WHAT IS EXPECTED:
Where the word "among" shows up in the entries below, please copy the whole line.

RECORDS FOR THIS TASK:
···
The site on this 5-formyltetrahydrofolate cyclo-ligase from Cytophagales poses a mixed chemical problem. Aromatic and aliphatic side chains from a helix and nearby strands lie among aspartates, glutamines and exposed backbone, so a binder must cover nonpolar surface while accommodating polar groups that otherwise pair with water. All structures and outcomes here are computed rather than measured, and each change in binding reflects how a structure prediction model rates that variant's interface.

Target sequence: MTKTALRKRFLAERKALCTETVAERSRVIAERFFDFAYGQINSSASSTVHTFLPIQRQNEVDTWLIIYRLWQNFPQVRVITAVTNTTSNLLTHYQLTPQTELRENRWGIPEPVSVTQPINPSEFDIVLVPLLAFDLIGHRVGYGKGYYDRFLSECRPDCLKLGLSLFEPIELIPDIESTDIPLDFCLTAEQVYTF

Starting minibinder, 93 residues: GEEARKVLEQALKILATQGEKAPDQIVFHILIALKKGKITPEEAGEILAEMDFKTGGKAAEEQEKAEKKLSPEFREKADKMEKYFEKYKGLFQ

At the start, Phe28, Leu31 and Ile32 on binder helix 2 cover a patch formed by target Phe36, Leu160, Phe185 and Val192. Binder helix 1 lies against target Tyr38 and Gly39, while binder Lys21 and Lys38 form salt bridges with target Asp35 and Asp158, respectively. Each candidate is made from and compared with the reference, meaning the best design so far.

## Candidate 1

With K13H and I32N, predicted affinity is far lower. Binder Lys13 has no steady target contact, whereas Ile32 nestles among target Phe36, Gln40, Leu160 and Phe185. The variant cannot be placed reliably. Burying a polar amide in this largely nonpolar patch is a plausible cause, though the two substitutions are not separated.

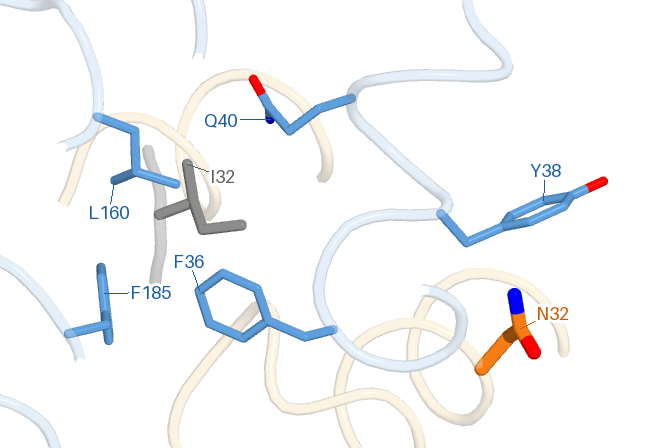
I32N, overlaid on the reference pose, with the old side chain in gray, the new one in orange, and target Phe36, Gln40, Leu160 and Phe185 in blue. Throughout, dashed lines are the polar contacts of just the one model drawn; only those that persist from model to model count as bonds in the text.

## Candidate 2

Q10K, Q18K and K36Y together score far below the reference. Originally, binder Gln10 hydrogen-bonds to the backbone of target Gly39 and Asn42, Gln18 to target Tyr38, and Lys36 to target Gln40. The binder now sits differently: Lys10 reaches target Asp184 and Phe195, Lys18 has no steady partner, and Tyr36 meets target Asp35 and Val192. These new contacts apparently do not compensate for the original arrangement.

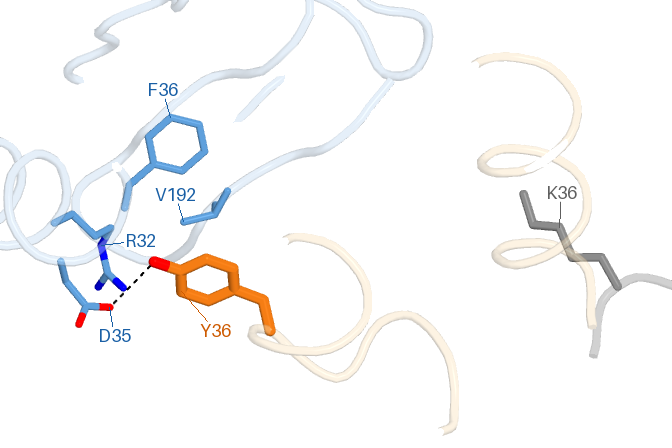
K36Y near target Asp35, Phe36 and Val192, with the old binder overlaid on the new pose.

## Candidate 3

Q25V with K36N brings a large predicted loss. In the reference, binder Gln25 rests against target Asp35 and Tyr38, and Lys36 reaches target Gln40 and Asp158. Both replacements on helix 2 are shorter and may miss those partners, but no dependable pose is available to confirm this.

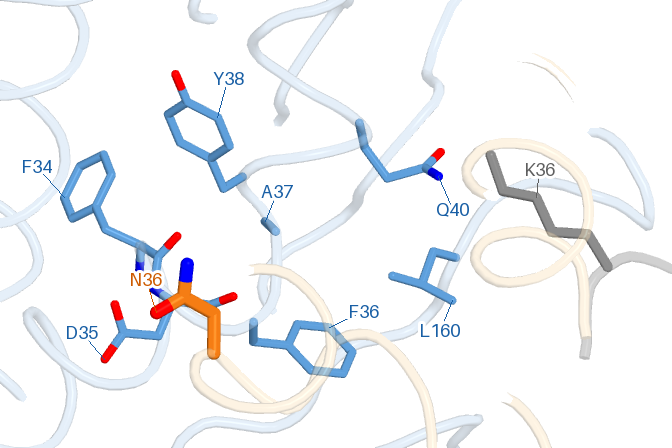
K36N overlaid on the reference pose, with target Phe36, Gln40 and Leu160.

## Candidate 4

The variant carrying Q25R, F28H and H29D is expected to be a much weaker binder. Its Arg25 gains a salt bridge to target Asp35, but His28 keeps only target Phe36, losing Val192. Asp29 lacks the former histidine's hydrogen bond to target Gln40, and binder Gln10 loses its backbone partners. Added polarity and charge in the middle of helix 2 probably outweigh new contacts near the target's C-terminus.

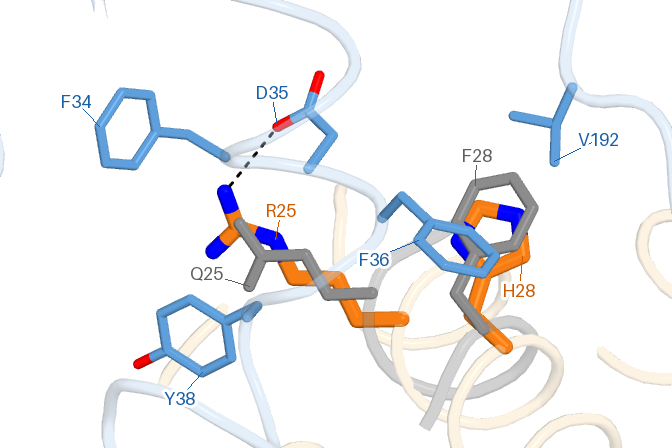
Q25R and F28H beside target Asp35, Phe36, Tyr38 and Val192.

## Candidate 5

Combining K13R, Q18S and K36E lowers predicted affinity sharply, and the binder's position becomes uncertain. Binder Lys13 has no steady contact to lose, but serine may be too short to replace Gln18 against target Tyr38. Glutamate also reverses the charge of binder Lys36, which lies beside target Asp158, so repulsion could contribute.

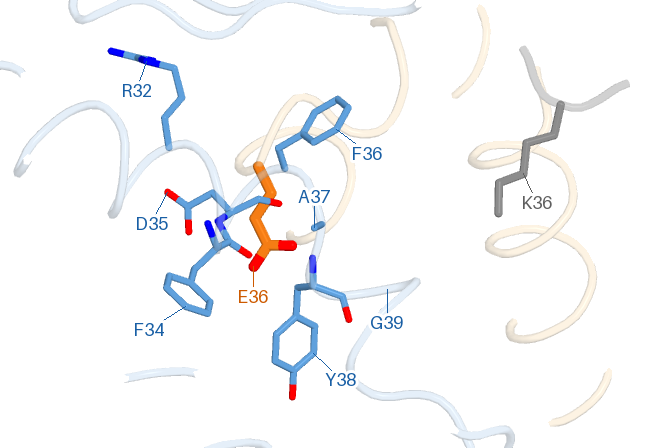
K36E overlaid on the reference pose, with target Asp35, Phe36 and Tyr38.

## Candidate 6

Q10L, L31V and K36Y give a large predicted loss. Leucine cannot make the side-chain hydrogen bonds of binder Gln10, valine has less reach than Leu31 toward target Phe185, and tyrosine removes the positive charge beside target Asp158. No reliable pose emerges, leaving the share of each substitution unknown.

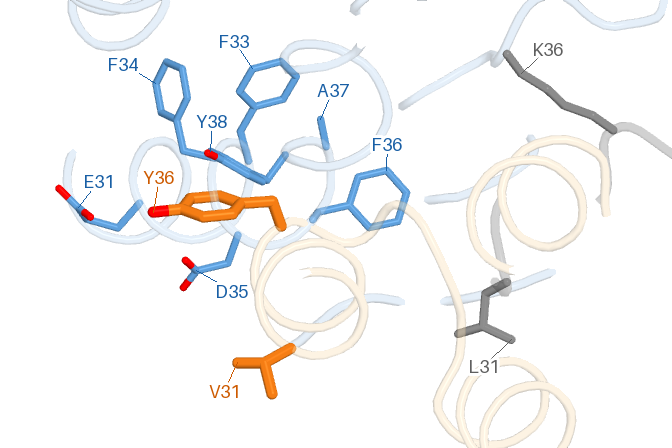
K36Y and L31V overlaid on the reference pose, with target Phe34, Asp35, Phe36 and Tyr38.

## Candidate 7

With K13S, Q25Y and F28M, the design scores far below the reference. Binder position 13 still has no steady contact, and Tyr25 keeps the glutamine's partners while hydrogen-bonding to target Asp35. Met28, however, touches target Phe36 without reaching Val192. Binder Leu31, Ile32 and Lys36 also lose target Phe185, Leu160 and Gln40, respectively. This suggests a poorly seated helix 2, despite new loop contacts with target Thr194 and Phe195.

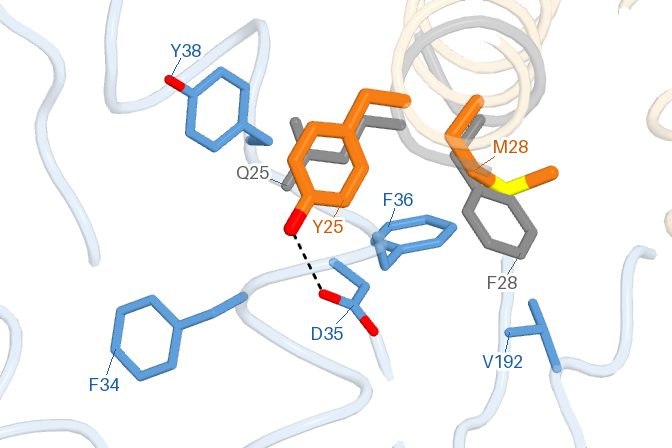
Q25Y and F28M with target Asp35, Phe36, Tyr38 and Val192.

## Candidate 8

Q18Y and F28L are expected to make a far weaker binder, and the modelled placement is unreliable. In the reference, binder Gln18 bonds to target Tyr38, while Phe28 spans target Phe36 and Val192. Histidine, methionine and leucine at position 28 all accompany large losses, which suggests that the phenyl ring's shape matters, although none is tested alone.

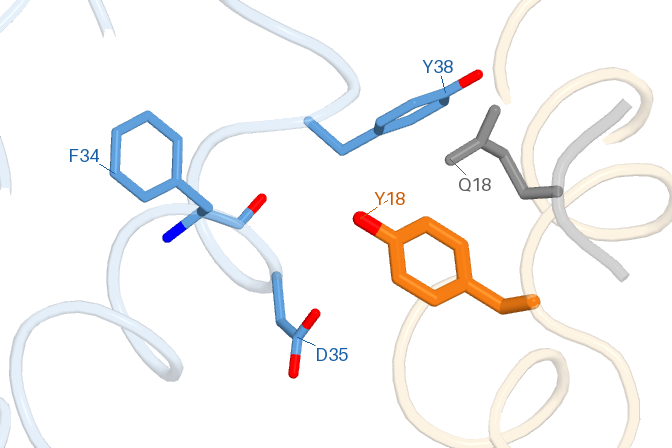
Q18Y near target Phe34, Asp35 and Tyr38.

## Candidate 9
···
WRITTEN REPLY:
The site on this 5-formyltetrahydrofolate cyclo-ligase from Cytophagales poses a mixed chemical problem. Aromatic and aliphatic side chains from a helix and nearby strands lie among aspartates, glutamines and exposed backbone, so a binder must cover nonpolar surface while accommodating polar groups that otherwise pair with water. All structures and outcomes here are computed rather than measured, and each change in binding reflects how a structure prediction model rates that variant's interface.
With K13H and I32N, predicted affinity is far lower. Binder Lys13 has no steady target contact, whereas Ile32 nestles among target Phe36, Gln40, Leu160 and Phe185. The variant cannot be placed reliably. Burying a polar amide in this largely nonpolar patch is a plausible cause, though the two substitutions are not separated.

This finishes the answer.